What you will find is that they're not removable, and you will likely be pushing charge through one of the batteries in reverse. Here the usual circuit abstractions break down: some voltage sources will accept this and keep their stride, but others can have nonlinear current-voltage characteristics, and many can sustain damage, from mild all the way up to catastrophic.
$Kirchhoff's\space law$ can prove useful here.
Case 1. Consider a closed circuit with two batteries, of emf $V_1$ and $V_2$, and a resistor of resistance R (all in series). A circuit with no resistance will catch fire. The resistor is added to prevent short circuiting.
According to Kirchhoff's law,
(i) If the $+ve$ terminal of a battery is connected to the $-ve$ of the other :
$V_1 + V_2 -IR=0$
In this arrangement of batteries, their emfs will just add up. No problem encountered here.

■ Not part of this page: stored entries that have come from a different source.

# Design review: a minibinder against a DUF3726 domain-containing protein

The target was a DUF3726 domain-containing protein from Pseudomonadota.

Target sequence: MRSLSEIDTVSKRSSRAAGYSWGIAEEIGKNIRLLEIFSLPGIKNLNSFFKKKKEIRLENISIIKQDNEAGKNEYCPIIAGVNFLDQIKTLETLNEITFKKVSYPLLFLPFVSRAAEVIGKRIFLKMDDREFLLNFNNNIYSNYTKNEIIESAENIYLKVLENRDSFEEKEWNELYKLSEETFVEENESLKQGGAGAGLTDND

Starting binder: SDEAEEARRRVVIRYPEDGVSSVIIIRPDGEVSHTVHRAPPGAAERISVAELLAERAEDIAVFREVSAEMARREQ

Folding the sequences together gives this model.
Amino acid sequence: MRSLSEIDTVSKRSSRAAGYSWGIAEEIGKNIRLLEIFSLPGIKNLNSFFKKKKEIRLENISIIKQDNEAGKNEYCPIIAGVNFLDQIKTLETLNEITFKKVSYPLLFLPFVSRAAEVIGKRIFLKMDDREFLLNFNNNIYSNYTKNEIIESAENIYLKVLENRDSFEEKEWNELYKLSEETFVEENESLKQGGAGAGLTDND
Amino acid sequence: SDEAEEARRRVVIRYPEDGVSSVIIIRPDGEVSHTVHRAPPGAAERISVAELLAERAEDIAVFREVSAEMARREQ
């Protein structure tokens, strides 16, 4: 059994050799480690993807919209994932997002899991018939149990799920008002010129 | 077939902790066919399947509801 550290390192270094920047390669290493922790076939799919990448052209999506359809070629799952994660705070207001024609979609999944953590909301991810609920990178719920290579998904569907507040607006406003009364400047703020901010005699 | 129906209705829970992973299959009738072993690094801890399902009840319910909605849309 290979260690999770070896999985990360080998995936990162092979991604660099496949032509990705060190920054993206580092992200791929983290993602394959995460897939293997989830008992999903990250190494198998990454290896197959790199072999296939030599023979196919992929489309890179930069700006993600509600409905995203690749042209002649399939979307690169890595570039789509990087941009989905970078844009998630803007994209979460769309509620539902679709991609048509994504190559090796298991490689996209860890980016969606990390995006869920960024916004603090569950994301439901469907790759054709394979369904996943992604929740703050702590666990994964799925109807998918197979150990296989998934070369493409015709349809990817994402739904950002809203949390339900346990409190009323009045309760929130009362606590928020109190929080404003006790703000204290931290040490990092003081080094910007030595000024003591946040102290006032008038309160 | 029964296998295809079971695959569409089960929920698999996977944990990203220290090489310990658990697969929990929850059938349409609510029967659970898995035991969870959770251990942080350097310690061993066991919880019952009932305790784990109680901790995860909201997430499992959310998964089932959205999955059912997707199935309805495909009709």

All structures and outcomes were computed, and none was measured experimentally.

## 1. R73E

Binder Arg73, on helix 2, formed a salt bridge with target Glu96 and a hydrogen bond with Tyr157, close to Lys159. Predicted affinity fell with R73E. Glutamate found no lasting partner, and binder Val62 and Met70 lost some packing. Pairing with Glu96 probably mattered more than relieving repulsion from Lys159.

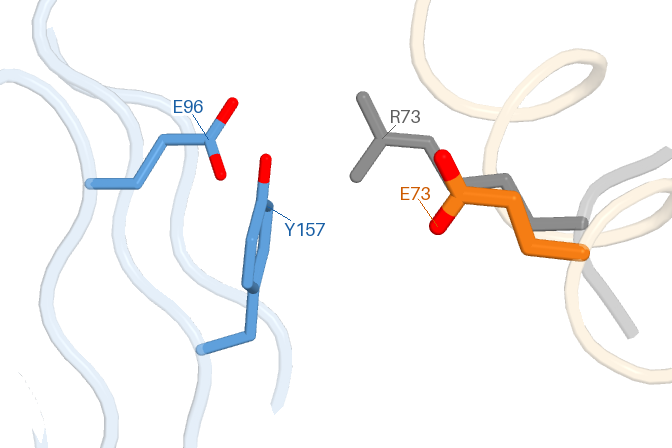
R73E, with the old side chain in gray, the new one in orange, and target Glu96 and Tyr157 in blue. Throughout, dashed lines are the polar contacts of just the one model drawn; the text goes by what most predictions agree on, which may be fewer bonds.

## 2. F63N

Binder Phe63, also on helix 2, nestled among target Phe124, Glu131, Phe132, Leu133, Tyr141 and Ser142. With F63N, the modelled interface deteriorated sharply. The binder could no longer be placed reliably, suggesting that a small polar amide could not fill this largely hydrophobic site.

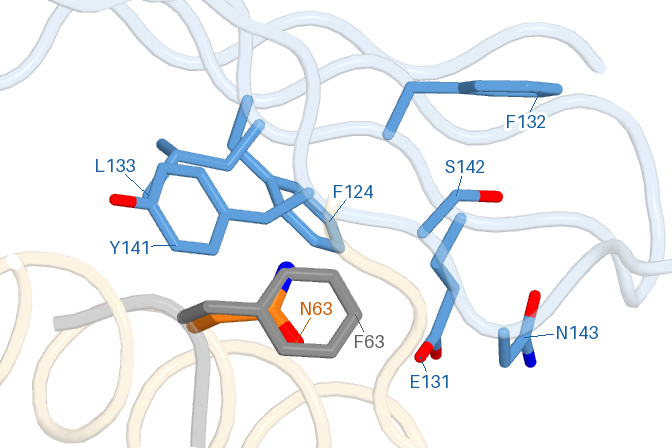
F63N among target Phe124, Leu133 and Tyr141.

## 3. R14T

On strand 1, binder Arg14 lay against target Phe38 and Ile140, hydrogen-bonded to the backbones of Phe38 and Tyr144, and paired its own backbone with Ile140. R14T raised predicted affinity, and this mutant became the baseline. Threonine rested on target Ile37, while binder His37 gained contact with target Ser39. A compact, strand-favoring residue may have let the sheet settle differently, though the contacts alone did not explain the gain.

(ii) If the $+ve$ terminal of a battery is connected to the $+ve$ of the other :
$V_1 - V_2 -IR = 0$
In this arrangement of batteries, the emfs will subtract. The battery with larger emf will decide the current's direction. The current will be directed from the $-ve$ to the $+ve$ terminal of the battery with larger emf.
If batteries of same emf are used then their emfs will simply cancel out, resulting in zero current.
Case 2. In a circuit with parallel batteries as shown by the 2nd picture in your question, you can find out the direction of the current and the net emf just like it was found in Case 1. You just have to apply Kirchhoff's law correctly. Also, do not forget to insert a resistor.
Kirchhoff's law will prove to be a very useful tool. You just have choose a closed loop and use the sign conventions appropriately.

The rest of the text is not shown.